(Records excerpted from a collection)
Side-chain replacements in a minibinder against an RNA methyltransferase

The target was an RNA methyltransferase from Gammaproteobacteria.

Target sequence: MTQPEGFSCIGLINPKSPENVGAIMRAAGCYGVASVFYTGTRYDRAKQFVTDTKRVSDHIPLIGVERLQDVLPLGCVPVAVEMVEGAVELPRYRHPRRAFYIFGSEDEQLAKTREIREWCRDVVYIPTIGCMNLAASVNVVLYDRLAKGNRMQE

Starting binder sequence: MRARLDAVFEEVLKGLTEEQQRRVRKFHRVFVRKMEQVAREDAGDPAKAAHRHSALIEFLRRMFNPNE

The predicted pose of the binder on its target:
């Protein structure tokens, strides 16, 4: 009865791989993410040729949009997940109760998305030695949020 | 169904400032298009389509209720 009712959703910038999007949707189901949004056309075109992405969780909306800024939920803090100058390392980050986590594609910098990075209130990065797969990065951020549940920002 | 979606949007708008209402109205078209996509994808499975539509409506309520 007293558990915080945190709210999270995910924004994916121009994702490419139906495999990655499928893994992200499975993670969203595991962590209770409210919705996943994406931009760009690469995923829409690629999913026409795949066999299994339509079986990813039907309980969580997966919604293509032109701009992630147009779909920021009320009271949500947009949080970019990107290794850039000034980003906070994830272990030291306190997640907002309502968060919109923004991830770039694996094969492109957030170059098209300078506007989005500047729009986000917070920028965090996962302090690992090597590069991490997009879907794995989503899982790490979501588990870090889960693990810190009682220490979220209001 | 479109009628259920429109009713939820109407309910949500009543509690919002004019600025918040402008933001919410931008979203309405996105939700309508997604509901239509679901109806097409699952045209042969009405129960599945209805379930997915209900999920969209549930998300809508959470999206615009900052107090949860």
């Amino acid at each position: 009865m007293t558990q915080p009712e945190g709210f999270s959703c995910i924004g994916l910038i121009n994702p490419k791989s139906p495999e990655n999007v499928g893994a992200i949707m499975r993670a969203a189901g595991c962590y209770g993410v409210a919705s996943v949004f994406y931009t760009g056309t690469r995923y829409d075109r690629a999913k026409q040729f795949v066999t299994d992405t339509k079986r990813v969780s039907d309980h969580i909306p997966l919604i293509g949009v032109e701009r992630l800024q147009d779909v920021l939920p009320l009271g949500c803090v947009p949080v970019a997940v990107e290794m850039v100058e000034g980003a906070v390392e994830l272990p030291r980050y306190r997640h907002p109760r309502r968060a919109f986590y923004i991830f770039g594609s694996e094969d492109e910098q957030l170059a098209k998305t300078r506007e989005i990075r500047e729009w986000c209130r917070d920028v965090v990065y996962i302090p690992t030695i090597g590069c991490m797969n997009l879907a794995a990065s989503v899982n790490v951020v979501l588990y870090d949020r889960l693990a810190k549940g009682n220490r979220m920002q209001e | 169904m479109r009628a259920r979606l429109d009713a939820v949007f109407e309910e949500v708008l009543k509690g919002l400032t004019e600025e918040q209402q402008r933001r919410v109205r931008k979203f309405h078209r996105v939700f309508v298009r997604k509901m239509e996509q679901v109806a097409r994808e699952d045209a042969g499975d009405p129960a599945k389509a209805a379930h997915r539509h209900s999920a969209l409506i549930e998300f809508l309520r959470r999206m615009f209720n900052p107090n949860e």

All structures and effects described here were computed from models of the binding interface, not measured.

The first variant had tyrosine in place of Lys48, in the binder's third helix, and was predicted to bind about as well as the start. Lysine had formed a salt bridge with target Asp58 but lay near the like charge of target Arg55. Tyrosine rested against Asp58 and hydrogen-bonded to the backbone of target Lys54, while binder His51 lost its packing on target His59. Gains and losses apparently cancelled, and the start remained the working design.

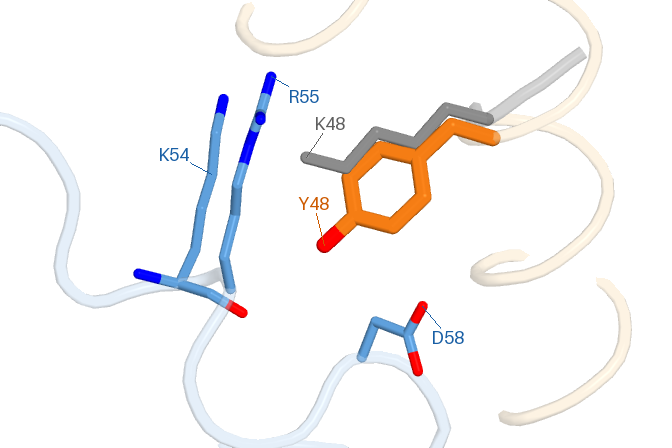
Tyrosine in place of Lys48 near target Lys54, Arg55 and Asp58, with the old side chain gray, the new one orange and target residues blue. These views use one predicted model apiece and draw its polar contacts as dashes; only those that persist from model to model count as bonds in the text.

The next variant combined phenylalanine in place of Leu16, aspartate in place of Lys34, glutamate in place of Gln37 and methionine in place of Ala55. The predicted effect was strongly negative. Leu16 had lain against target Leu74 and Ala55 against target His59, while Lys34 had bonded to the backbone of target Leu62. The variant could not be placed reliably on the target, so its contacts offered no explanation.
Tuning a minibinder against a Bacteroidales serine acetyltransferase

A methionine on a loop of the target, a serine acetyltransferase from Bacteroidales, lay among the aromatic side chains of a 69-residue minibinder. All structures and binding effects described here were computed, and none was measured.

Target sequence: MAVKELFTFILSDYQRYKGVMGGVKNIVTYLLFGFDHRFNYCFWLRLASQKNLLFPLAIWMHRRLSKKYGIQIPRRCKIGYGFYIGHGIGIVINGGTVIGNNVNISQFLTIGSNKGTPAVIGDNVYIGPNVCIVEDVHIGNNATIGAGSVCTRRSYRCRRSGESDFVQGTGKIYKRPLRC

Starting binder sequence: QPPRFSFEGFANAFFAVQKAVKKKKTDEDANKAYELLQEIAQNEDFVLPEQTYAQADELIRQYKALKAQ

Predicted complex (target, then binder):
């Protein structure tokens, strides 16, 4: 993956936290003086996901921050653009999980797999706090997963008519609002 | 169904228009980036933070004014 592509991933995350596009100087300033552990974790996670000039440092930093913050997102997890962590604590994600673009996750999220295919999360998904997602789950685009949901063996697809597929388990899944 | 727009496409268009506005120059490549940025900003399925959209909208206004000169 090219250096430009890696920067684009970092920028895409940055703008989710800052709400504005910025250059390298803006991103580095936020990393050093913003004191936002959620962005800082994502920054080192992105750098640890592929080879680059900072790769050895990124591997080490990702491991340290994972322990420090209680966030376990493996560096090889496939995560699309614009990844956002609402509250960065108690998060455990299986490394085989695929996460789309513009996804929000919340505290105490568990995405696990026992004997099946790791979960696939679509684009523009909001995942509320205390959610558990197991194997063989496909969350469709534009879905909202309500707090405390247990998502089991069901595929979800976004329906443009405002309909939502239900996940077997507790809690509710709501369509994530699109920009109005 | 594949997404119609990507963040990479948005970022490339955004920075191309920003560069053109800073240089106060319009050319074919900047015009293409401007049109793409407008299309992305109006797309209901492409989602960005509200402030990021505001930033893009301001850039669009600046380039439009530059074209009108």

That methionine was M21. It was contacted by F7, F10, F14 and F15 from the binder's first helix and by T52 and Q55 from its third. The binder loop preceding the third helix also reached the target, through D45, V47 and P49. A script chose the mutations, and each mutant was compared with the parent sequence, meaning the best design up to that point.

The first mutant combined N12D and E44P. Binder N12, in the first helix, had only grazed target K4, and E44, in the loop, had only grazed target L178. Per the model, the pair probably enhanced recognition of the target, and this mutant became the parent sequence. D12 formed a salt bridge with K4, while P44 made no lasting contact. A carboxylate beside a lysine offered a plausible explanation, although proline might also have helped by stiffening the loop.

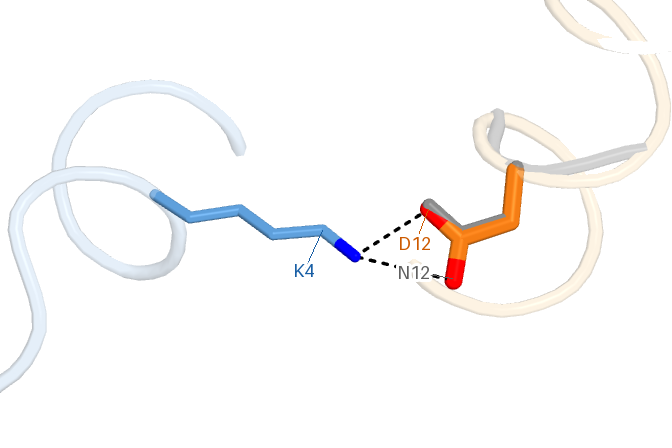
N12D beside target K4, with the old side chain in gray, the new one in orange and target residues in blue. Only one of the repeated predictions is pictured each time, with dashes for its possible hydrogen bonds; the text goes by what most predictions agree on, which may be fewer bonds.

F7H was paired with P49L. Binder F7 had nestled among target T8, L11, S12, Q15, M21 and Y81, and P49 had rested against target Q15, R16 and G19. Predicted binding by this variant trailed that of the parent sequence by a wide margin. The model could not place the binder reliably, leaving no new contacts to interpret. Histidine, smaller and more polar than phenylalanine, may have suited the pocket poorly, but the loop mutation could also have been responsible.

* Exercise: Copy only the lines above from the one containing "The first mutant" through the one containing "N12D beside target", both included. Leave out the pictures.

* Result below:
The first mutant combined N12D and E44P. Binder N12, in the first helix, had only grazed target K4, and E44, in the loop, had only grazed target L178. Per the model, the pair probably enhanced recognition of the target, and this mutant became the parent sequence. D12 formed a salt bridge with K4, while P44 made no lasting contact. A carboxylate beside a lysine offered a plausible explanation, although proline might also have helped by stiffening the loop.

N12D beside target K4, with the old side chain in gray, the new one in orange and target residues in blue. Only one of the repeated predictions is pictured each time, with dashes for its possible hydrogen bonds; the text goes by what most predictions agree on, which may be fewer bonds.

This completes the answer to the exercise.